- **Task prompt**: Look for the line containing "Interviewer: What about" and the line containing "Interviewer: How does" in the entries below. Copy those two and all lines between them exactly, leaving out pictures.

* * * * *

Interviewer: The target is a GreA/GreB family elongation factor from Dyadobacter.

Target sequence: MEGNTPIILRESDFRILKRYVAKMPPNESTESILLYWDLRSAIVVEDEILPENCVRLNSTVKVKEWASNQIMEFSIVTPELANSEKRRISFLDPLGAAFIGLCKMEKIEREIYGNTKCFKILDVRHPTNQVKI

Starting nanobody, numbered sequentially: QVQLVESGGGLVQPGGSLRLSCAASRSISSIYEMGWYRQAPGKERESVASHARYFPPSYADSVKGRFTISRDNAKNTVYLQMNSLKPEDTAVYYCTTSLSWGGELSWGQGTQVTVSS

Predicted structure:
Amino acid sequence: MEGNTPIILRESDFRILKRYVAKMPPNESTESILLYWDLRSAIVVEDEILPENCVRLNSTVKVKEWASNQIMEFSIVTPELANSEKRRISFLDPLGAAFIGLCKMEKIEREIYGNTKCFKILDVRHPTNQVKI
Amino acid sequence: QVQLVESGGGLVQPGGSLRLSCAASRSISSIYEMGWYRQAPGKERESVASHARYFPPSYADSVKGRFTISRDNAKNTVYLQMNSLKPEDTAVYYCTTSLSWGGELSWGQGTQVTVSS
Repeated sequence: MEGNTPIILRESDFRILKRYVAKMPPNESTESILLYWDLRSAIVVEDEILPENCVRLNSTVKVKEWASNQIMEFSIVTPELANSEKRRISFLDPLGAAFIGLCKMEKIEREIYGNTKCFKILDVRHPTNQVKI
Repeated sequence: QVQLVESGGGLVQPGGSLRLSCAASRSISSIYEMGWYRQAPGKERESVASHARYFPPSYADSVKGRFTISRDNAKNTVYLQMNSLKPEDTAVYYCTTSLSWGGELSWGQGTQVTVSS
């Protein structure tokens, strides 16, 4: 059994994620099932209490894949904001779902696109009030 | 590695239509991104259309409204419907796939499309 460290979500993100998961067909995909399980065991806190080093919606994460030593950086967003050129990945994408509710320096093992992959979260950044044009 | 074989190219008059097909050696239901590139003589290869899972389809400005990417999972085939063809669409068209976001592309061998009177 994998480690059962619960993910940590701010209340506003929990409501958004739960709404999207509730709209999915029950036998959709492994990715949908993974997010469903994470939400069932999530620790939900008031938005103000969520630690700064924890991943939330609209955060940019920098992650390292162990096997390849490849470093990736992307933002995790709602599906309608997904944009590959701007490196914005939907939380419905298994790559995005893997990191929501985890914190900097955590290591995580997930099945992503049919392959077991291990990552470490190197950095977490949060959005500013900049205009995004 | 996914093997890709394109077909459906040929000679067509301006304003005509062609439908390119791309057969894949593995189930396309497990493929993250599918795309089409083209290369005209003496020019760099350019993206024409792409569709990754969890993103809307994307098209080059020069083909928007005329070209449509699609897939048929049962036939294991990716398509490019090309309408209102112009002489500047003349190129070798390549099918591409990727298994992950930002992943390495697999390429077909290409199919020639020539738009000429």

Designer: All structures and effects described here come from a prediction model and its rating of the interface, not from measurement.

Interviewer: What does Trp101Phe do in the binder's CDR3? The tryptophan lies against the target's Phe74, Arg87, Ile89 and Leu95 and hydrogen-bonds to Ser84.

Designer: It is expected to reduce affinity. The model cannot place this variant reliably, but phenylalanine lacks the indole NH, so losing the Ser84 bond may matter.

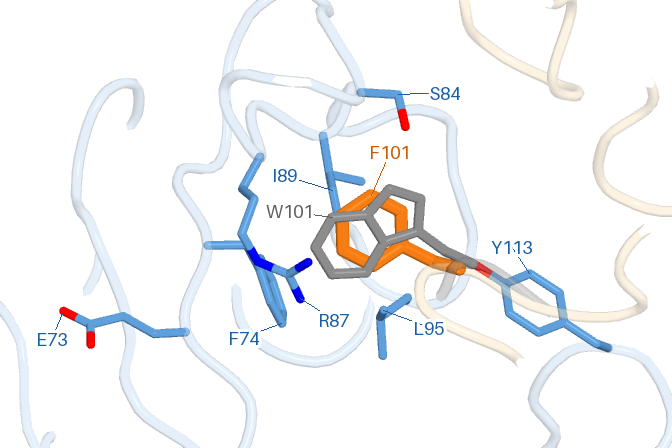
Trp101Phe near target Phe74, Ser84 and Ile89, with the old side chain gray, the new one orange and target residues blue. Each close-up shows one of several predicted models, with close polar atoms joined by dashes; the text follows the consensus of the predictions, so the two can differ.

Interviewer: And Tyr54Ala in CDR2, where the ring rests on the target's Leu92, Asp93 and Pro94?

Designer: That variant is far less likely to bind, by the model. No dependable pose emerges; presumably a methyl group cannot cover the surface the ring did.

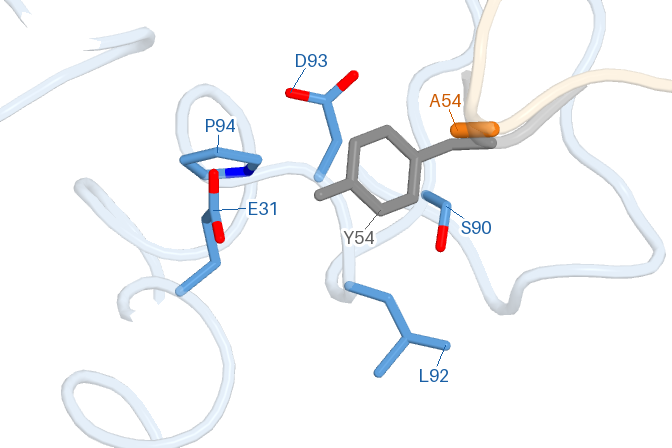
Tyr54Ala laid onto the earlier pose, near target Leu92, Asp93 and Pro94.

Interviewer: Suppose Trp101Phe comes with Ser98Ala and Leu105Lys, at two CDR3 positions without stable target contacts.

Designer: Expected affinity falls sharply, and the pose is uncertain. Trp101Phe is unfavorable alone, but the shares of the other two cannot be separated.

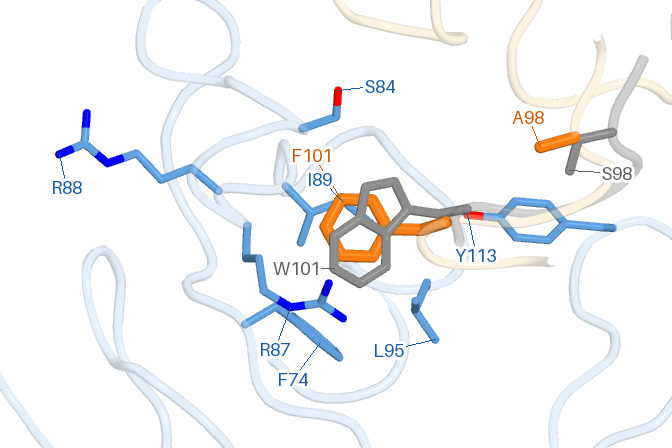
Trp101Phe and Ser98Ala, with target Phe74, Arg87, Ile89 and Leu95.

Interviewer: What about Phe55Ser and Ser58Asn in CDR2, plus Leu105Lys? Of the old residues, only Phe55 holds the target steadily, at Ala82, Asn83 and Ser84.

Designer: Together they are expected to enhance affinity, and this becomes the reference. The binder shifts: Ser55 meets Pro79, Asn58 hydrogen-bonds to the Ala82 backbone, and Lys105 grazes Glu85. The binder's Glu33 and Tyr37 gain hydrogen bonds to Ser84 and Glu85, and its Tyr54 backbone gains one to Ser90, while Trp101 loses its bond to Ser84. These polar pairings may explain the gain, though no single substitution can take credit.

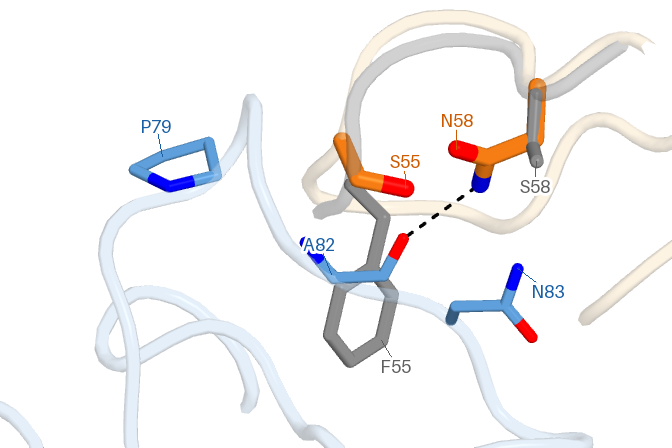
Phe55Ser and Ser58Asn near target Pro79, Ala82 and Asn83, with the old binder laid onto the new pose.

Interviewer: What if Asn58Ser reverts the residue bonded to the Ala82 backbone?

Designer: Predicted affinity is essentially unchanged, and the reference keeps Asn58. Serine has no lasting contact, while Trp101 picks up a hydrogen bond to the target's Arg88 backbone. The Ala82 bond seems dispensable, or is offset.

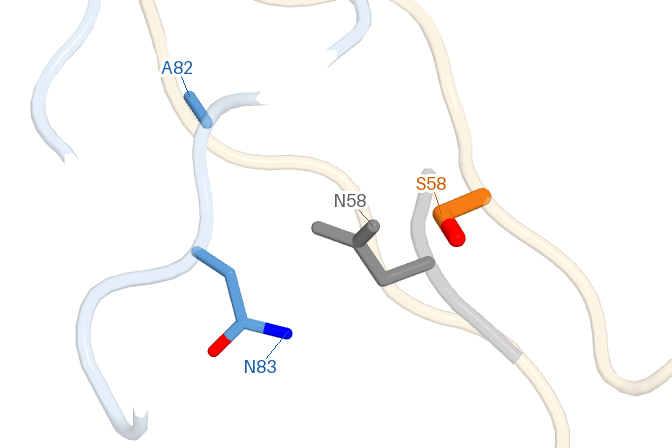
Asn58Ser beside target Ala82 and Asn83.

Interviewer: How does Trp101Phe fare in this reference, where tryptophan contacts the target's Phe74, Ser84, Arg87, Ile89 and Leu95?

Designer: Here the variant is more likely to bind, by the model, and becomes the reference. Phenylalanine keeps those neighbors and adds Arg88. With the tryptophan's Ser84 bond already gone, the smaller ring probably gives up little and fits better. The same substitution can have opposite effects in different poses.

* * * * *

- **Output below**:
Interviewer: What about Phe55Ser and Ser58Asn in CDR2, plus Leu105Lys? Of the old residues, only Phe55 holds the target steadily, at Ala82, Asn83 and Ser84.

Designer: Together they are expected to enhance affinity, and this becomes the reference. The binder shifts: Ser55 meets Pro79, Asn58 hydrogen-bonds to the Ala82 backbone, and Lys105 grazes Glu85. The binder's Glu33 and Tyr37 gain hydrogen bonds to Ser84 and Glu85, and its Tyr54 backbone gains one to Ser90, while Trp101 loses its bond to Ser84. These polar pairings may explain the gain, though no single substitution can take credit.

Phe55Ser and Ser58Asn near target Pro79, Ala82 and Asn83, with the old binder laid onto the new pose.

Interviewer: What if Asn58Ser reverts the residue bonded to the Ala82 backbone?

Designer: Predicted affinity is essentially unchanged, and the reference keeps Asn58. Serine has no lasting contact, while Trp101 picks up a hydrogen bond to the target's Arg88 backbone. The Ala82 bond seems dispensable, or is offset.

Asn58Ser beside target Ala82 and Asn83.

Interviewer: How does Trp101Phe fare in this reference, where tryptophan contacts the target's Phe74, Ser84, Arg87, Ile89 and Leu95?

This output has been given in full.